Teague has less positive things to say about the culture and attitude of students and faculty regarding trans people. “It’s not good,” he says. “I wouldn’t even say it’s okay. For the most part, a lot of the teachers and the staff are fine. There have been a few off comments, but that’s expected. But the student body hates us. I have not had a pleasant interaction with another student about being transgender unless that student was also trans.”

Plus, he adds, it’s less about things being stellar and more about them being just passable. “I didn’t really have to fight with res life to get my room,” he says. “It just took a while. I had to be patient about a lot of it, which is really hard because I didn’t want to keep waiting for things. A lot of people don’t know how to react or how to help.
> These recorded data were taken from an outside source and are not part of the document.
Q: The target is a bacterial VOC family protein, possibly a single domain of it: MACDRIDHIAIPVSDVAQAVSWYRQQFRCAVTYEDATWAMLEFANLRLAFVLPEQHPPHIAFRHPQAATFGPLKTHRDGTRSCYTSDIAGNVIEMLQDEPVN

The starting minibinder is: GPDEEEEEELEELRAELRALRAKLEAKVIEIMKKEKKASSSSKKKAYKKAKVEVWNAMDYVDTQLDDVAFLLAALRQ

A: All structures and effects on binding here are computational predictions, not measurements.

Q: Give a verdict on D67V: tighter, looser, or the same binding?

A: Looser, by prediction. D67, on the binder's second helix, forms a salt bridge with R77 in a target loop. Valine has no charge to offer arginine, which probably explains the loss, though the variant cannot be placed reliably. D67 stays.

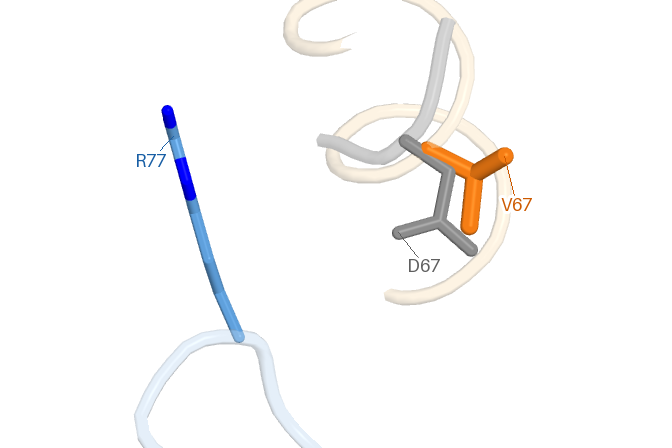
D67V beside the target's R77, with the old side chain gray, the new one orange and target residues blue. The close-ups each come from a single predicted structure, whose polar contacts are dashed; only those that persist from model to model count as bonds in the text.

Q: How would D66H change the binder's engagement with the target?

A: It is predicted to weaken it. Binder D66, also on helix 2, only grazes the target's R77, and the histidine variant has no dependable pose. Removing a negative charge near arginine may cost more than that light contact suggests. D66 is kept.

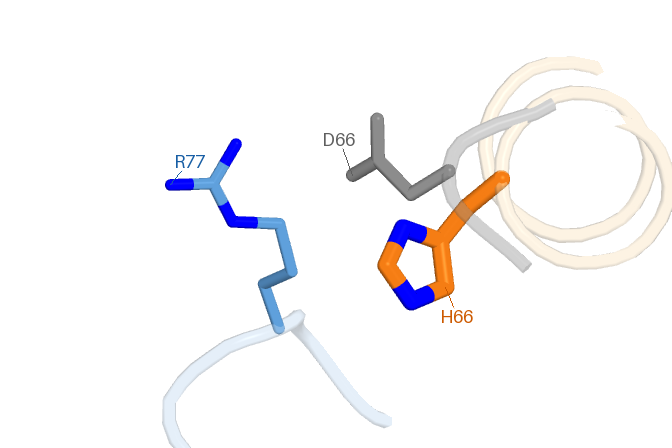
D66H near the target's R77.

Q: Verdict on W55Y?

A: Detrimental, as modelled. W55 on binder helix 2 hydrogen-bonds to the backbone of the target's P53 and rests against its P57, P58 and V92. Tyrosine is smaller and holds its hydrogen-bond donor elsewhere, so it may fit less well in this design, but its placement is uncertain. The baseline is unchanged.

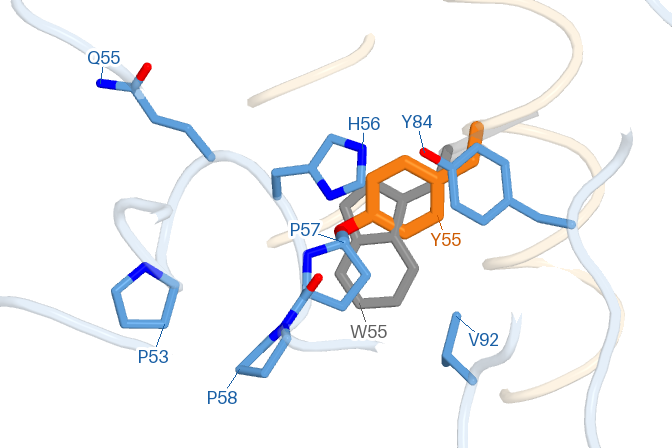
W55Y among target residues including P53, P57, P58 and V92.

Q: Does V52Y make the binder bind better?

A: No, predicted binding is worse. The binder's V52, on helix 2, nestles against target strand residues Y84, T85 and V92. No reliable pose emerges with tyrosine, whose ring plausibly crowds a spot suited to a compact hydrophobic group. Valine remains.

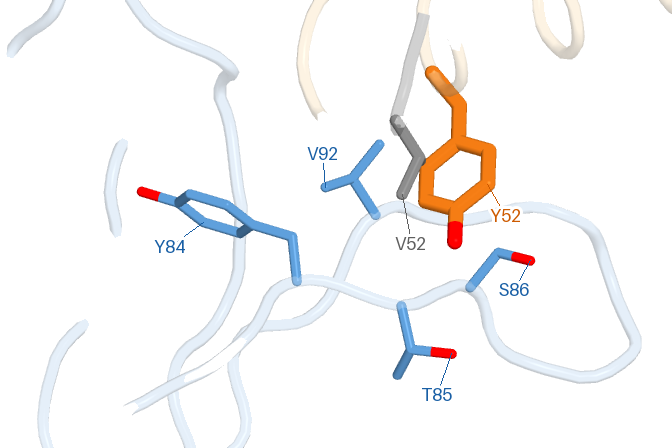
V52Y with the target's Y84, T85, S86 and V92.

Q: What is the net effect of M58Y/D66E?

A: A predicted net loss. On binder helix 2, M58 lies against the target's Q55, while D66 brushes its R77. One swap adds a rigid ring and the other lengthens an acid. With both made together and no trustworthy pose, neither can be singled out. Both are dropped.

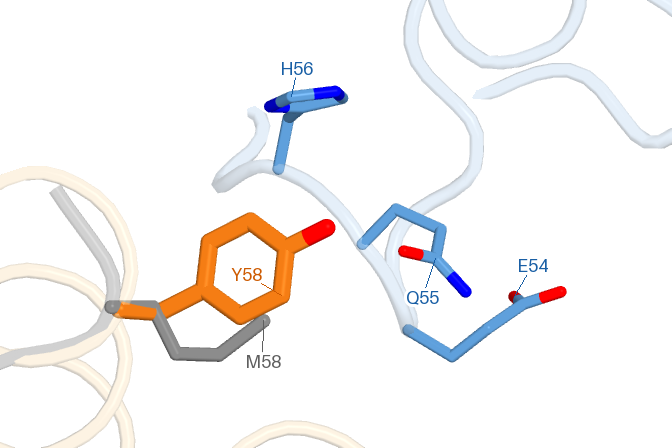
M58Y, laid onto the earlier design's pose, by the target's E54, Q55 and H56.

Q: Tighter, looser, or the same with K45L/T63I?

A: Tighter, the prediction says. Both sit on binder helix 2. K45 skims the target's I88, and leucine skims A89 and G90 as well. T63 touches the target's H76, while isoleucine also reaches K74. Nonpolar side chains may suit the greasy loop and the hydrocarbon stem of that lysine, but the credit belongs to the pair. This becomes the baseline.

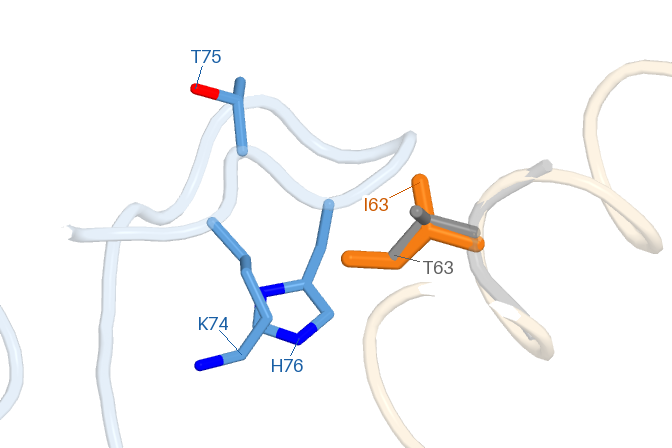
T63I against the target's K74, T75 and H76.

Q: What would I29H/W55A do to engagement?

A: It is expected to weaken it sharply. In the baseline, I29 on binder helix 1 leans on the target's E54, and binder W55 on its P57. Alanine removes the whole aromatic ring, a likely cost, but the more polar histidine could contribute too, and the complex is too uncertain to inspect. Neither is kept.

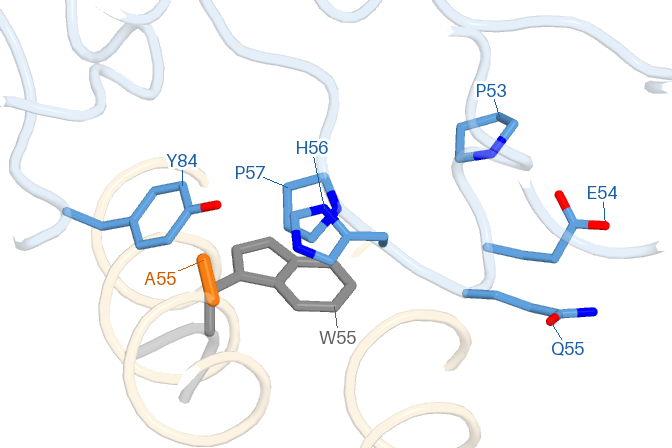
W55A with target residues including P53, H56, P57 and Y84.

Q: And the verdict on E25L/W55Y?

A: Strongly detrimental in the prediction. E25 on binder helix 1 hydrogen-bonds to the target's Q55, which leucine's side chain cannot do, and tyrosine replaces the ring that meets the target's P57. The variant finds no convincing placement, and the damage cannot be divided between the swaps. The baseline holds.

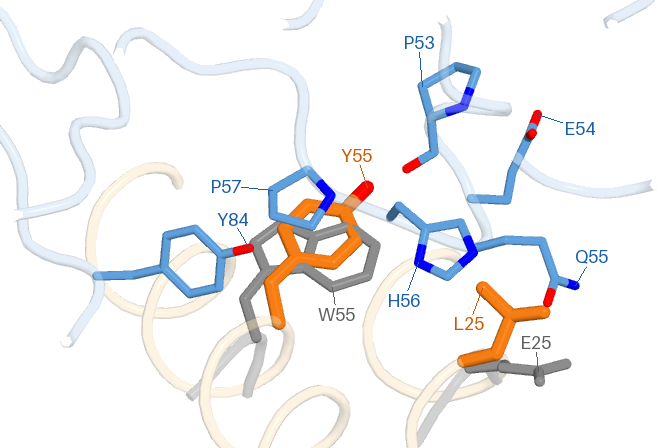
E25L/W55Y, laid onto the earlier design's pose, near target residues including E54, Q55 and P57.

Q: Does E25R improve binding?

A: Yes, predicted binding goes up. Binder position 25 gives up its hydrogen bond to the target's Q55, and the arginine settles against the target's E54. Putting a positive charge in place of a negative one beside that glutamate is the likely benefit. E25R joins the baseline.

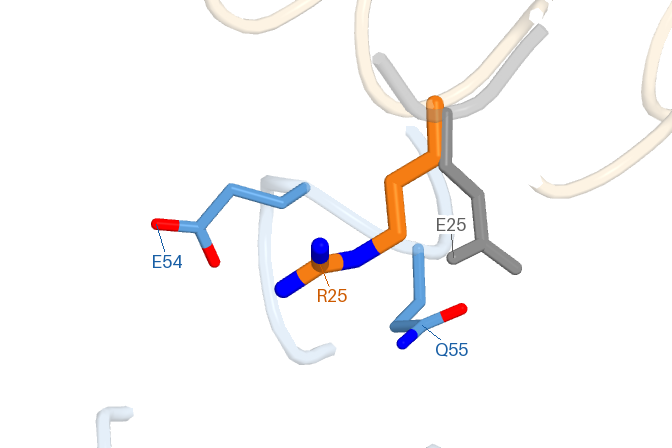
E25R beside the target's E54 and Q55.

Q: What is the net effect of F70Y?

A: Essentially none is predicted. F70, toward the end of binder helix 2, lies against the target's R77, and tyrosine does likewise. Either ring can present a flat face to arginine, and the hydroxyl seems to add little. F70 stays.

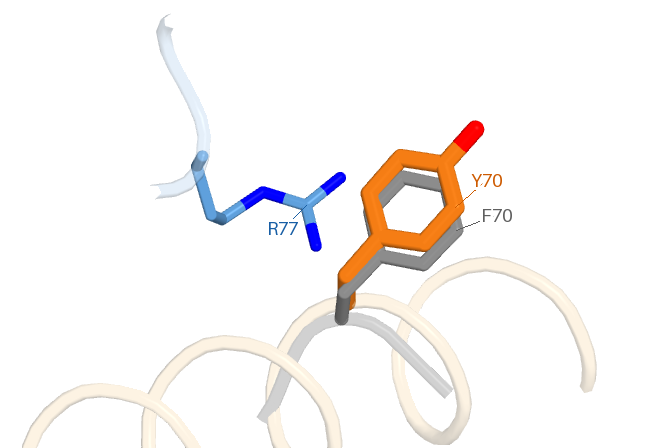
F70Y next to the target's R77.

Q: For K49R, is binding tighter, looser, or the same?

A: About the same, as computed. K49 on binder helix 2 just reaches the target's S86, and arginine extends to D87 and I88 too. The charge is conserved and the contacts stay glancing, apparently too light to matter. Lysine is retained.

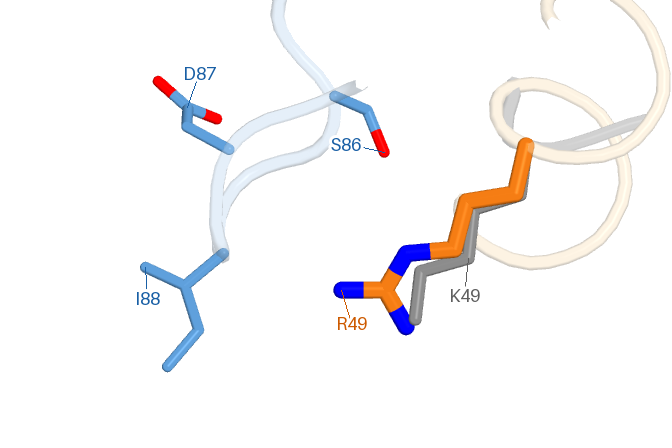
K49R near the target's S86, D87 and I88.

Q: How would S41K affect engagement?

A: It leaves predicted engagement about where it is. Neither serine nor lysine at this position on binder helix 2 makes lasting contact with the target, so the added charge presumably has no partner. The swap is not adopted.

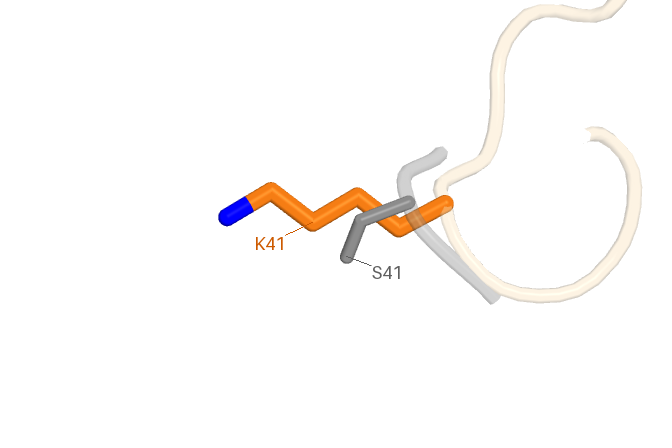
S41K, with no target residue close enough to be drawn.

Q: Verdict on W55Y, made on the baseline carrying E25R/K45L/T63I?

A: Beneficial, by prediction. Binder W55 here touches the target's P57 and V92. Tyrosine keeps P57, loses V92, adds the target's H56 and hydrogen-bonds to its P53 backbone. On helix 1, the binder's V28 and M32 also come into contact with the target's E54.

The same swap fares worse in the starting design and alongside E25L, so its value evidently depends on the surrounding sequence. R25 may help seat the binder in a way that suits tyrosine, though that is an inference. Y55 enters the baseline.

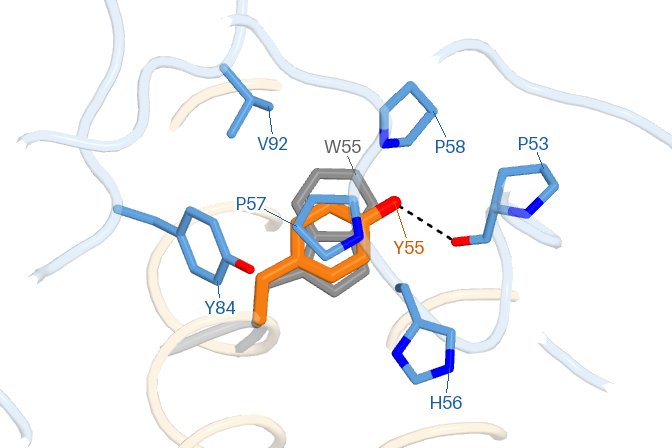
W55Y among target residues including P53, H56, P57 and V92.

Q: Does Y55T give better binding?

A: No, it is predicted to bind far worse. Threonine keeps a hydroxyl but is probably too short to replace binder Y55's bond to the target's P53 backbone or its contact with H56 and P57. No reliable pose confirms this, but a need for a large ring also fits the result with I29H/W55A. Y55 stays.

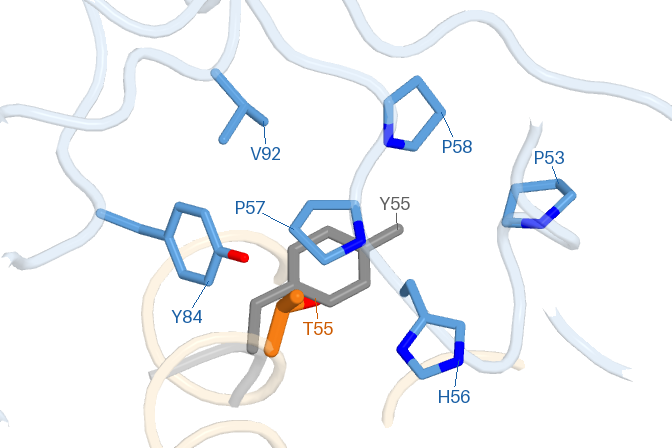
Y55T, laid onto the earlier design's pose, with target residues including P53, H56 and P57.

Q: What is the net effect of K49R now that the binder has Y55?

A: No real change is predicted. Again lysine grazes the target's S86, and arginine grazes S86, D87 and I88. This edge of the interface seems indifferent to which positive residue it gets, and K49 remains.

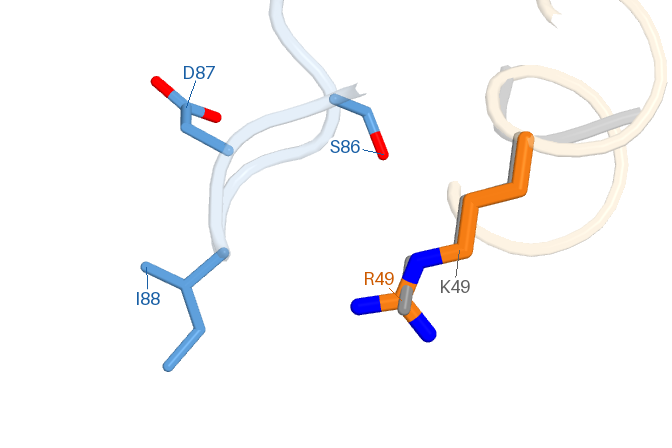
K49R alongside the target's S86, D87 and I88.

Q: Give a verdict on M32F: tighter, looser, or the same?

I’m either telling them how to help or letting them figure it out on their own.”
Lynch summarizes the lukewarm friendliness and mild hostility with the way he comes out to new people: “I’m never really hiding it, I’m just not like, ‘Hello my name is James. I am trans.’ I’m gonna let you figure it out by yourself. It’s a partial fear of me coming out and you reacting badly, and partially I want to see how smart people are. If I’m obvious about it, I want to see how long it takes people to notice.”

When asked about his mostly-positive experience versus so many others’ negative ones, Lynch said, “My experience differs from a lot of people. I didn’t really come out here at Johnson. I just let people question until they asked me. A lot of people kinda figured it out by themselves. I do wear a rainbow beanie almost every day and have a trans sticker on my phone.”

Part of the frustration comes with a disconnect between trans students and administrators. Both Lynch and Teague expressed frustration at the lack of administrative support for trans issues. “Here, there’s no community for me,” said Teague. “It’s openly hostile. We have a gay flag up, but it’s so performative it makes me sick.”

While there are no department-specific formal policies that mention trans students other than the non-discrimination policy known as 311, which can be found at resolve.vsc.edu, the State of Vermont released a document called “Continuing Best Practices for Schools Regarding Transgender and Gender Nonconforming Students.”

According to this document, “It is the policy of the State of Vermont that all Vermont educational institutions provide safe, orderly, civil, and positive learning environments.”
But even if formal policies do get written, Teague says, things won’t change. “For the most part, I don’t think the administration can do much to change the environment here,” says Teague, “because it’s not the administration, it’s the students.”

Several other trans and nonbinary students were contacted for interviews, but declined due to their concerns about safety. Other students’ experiences will appear in Part Two of this series.